---------- DATASET ----------

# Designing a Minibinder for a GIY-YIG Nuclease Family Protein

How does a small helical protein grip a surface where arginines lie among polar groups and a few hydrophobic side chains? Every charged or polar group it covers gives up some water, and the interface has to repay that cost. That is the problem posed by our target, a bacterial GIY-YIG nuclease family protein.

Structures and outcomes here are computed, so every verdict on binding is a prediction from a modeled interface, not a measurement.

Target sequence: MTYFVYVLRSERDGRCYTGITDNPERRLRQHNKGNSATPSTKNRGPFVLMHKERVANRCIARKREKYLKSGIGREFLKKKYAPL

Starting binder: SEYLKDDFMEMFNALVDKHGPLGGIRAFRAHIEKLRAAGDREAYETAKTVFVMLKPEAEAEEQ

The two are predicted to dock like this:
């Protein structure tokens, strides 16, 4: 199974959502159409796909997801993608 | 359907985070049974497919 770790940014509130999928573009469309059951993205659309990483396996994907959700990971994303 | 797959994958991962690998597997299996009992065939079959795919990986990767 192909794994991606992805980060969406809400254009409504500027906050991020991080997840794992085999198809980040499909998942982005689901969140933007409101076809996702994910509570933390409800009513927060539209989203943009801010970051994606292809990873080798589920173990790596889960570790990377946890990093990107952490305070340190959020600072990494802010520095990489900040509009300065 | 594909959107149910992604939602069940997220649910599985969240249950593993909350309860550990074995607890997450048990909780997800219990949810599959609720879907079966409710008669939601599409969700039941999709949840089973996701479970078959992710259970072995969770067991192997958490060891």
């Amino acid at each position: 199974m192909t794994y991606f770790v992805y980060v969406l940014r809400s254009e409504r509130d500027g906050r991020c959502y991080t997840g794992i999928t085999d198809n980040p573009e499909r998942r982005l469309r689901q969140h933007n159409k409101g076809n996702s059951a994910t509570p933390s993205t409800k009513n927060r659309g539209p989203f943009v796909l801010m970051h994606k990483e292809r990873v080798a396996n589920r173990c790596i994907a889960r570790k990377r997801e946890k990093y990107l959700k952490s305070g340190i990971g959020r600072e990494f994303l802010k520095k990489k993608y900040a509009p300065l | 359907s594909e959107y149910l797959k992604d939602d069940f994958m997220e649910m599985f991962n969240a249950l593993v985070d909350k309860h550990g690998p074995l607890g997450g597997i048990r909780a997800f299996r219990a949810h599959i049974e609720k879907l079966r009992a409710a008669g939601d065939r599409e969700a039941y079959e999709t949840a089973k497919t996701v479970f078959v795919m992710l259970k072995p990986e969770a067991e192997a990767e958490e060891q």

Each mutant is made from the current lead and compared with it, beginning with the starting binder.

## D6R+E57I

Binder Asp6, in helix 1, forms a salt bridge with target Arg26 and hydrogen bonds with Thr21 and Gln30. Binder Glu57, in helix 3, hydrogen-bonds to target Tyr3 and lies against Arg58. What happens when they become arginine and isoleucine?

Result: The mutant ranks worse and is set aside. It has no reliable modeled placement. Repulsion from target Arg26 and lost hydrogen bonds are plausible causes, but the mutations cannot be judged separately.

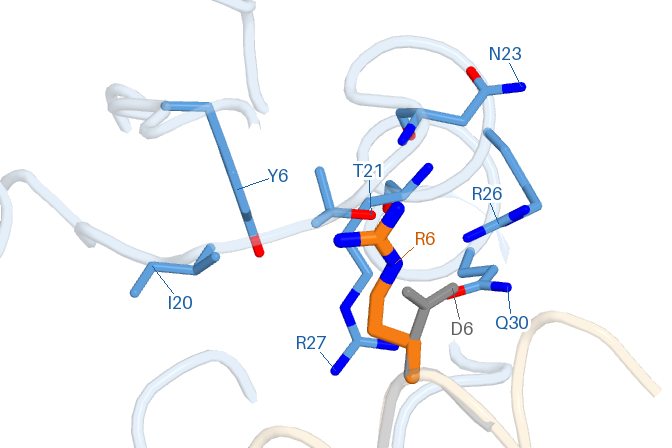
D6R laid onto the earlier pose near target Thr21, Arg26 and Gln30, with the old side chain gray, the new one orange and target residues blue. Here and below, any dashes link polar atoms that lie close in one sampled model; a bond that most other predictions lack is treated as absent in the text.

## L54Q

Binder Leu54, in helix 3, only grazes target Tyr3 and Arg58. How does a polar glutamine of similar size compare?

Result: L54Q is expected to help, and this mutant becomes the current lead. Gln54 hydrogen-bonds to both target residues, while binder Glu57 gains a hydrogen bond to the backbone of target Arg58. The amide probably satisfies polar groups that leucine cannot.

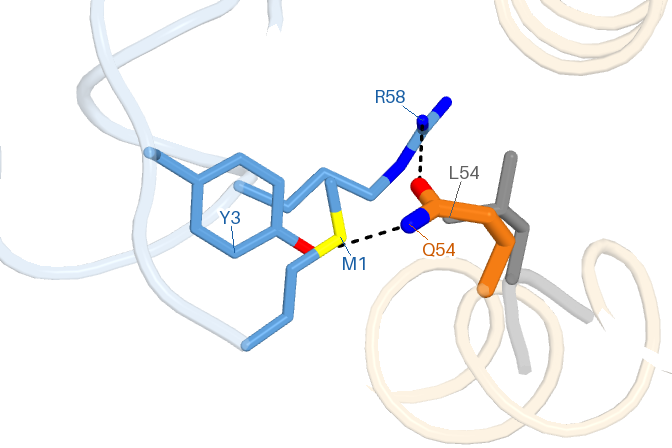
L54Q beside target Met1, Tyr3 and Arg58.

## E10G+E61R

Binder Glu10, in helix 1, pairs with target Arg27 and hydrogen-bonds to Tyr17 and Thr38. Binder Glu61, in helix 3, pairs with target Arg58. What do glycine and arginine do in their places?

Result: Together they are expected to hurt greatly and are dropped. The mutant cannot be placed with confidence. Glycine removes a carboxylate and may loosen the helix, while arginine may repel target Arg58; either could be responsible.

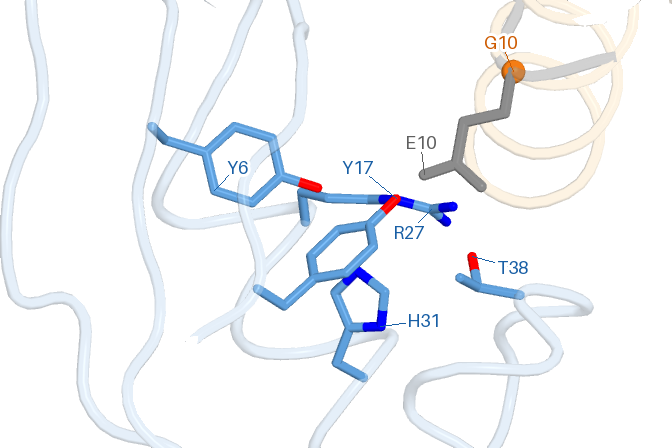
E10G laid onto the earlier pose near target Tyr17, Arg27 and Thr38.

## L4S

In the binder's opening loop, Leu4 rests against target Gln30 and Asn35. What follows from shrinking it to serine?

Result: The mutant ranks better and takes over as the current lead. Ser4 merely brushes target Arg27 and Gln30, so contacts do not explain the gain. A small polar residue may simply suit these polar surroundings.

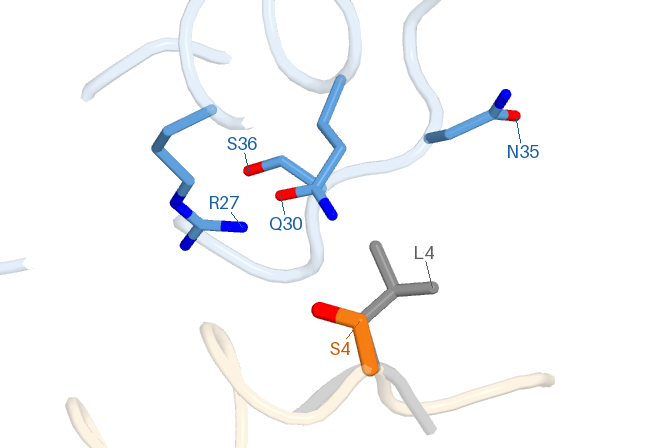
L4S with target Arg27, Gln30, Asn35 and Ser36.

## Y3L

----------

PROBLEM DESCRIPTION => Only the lines from the one containing "In the binder's" through the final line of the records should be retyped, exactly, with every picture omitted.

SOLVED EXERCISE =>
In the binder's opening loop, Leu4 rests against target Gln30 and Asn35. What follows from shrinking it to serine?

Result: The mutant ranks better and takes over as the current lead. Ser4 merely brushes target Arg27 and Gln30, so contacts do not explain the gain. A small polar residue may simply suit these polar surroundings.

L4S with target Arg27, Gln30, Asn35 and Ser36.

## Y3L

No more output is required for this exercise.